* [EXERCISE REQUIREMENTS]: Bring together copies of the lines in the data below that contain the word "domain".
_____
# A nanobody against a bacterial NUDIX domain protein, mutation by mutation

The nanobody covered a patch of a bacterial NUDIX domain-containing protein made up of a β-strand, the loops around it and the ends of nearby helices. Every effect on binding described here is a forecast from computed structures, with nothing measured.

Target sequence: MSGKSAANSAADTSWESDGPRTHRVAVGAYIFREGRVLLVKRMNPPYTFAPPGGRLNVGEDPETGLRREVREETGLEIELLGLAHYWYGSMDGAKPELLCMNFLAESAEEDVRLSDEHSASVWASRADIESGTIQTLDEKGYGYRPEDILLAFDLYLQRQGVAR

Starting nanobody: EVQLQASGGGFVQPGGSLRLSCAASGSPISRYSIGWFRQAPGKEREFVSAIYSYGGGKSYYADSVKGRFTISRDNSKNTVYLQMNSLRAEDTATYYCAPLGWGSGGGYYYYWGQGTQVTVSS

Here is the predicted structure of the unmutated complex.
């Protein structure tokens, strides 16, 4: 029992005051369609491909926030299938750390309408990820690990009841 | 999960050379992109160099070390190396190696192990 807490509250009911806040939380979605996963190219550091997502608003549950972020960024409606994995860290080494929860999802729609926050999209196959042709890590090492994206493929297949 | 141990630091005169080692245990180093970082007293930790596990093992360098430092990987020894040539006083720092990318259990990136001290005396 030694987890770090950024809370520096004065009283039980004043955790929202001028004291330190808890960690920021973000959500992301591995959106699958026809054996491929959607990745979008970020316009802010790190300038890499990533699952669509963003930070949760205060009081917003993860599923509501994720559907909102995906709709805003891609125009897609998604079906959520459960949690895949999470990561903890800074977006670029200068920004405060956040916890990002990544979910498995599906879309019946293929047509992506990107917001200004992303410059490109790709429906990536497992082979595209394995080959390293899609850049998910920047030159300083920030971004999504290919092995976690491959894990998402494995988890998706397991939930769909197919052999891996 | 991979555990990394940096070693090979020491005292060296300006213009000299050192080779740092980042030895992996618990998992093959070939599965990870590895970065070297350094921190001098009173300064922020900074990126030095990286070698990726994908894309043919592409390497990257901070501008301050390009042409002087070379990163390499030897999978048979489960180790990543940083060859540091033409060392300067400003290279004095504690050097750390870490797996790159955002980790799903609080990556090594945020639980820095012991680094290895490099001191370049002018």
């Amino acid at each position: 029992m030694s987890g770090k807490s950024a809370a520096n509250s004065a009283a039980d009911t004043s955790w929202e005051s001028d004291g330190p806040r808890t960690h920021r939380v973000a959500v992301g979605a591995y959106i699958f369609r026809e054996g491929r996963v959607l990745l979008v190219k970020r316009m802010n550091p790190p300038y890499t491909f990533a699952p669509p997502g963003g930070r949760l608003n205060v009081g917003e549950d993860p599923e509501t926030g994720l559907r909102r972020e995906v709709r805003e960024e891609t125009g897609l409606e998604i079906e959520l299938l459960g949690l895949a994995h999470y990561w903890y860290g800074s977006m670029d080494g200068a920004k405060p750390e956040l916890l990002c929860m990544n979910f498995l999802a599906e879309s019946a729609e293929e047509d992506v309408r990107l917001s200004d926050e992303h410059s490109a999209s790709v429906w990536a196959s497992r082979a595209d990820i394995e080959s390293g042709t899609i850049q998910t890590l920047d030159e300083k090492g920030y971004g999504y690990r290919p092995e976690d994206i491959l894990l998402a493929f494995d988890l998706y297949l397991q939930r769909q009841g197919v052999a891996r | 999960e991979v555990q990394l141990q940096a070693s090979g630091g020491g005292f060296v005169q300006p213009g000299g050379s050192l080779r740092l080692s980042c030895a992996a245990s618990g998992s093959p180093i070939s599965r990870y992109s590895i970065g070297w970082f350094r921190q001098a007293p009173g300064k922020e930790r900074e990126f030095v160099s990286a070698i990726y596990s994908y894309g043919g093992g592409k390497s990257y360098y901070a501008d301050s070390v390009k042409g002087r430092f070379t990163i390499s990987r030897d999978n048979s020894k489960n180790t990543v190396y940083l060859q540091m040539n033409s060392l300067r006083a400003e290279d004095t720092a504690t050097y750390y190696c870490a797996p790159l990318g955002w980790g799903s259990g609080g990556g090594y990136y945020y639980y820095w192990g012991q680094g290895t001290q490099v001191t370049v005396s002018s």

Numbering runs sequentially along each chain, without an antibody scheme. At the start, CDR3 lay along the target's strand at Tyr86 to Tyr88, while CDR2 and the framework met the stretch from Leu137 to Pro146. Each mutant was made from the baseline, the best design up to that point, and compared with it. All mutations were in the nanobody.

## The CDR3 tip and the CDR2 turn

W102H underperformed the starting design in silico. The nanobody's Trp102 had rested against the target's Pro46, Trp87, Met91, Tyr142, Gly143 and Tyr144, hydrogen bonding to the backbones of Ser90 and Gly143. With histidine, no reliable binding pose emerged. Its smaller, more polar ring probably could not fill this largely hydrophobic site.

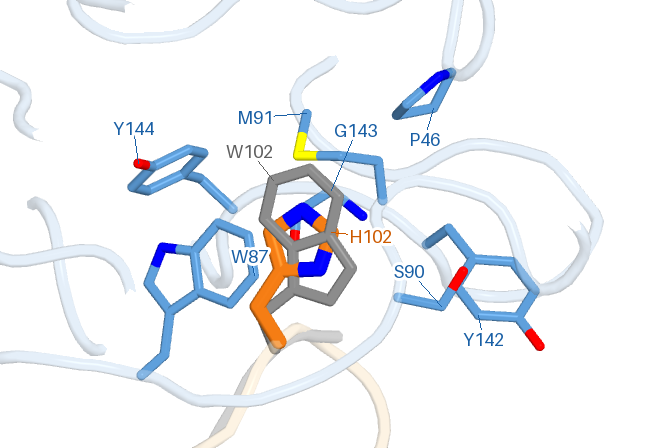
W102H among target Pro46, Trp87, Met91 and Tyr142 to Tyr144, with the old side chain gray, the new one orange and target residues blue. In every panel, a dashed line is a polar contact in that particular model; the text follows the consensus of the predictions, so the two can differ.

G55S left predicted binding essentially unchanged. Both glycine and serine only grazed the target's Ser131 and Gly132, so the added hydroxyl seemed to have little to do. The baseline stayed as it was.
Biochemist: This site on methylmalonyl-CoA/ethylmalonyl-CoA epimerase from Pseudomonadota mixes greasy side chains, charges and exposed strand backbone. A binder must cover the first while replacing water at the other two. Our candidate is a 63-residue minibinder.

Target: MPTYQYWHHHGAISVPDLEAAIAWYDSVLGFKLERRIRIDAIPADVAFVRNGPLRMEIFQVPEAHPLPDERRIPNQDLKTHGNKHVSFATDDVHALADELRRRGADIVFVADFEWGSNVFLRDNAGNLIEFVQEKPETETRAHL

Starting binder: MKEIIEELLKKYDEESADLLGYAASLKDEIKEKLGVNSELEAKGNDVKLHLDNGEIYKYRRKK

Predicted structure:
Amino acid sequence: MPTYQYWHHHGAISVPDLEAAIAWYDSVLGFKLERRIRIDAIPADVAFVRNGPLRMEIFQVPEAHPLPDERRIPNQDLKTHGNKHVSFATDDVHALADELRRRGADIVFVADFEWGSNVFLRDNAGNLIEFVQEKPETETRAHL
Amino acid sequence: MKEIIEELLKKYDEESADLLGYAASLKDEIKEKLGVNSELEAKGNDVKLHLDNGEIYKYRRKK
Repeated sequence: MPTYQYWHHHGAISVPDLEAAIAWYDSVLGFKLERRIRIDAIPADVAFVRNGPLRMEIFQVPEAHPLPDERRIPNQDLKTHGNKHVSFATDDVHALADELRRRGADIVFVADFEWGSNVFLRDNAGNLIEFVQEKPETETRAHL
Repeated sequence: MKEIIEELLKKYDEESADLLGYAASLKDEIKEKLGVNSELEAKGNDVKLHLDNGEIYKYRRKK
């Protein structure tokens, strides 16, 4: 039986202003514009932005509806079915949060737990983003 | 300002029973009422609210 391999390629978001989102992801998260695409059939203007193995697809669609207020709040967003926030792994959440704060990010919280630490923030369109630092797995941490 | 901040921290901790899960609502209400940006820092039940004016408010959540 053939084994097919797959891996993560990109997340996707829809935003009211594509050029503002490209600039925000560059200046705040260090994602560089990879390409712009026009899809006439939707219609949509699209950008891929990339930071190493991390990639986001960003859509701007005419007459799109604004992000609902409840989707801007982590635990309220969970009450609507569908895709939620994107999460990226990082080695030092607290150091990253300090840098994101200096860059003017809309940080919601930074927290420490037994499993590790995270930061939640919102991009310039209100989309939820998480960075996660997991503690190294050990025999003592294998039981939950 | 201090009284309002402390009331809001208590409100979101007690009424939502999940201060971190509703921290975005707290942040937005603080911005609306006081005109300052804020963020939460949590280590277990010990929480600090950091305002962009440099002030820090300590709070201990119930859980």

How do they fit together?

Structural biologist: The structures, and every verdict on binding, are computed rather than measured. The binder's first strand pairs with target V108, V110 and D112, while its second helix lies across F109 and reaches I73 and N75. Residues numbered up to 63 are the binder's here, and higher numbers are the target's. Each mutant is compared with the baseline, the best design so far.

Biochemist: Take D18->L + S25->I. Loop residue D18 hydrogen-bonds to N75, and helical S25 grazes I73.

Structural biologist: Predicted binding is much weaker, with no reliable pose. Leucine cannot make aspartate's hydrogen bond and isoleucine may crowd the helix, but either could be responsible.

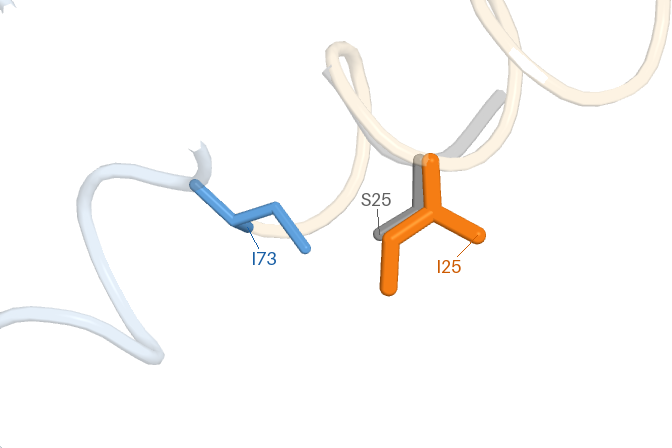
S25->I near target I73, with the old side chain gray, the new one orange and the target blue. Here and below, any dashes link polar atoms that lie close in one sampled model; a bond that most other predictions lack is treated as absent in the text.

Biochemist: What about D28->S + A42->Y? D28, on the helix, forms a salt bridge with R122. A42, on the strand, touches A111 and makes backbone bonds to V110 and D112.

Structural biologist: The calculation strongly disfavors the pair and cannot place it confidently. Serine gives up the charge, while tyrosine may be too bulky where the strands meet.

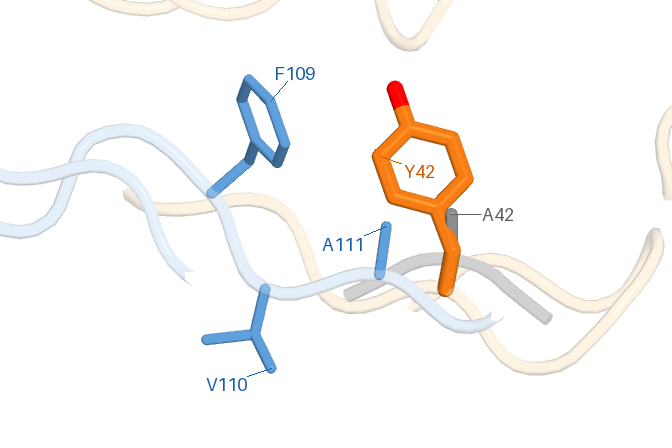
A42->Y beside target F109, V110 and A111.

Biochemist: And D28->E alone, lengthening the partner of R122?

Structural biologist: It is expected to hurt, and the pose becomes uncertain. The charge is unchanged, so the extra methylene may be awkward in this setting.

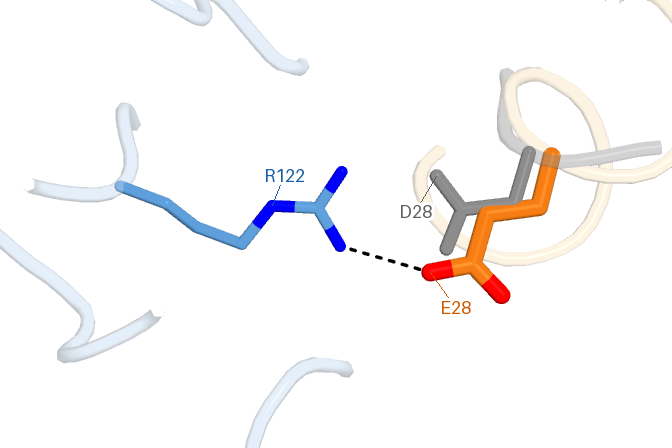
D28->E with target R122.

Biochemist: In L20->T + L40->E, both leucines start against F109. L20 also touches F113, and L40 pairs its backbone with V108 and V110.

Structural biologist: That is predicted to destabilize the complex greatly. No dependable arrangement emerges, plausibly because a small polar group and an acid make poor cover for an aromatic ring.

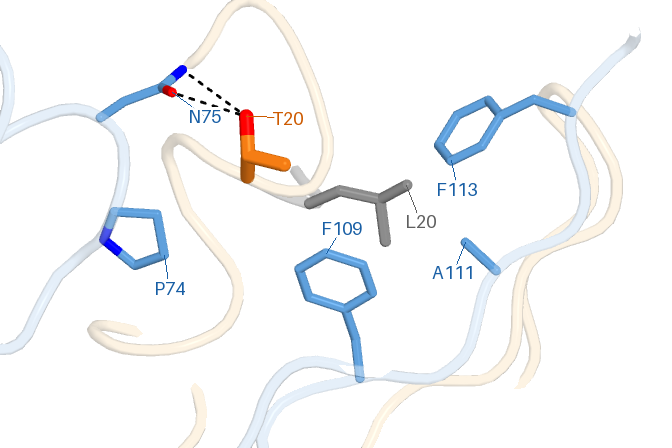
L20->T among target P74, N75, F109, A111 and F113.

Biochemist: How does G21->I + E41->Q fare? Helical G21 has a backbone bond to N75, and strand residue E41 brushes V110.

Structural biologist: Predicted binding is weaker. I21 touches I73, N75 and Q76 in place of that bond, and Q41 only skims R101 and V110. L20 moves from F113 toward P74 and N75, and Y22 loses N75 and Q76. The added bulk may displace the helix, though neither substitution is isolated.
_____
* [RESULT BELOW]:
# A nanobody against a bacterial NUDIX domain protein, mutation by mutation
The nanobody covered a patch of a bacterial NUDIX domain-containing protein made up of a β-strand, the loops around it and the ends of nearby helices. Every effect on binding described here is a forecast from computed structures, with nothing measured.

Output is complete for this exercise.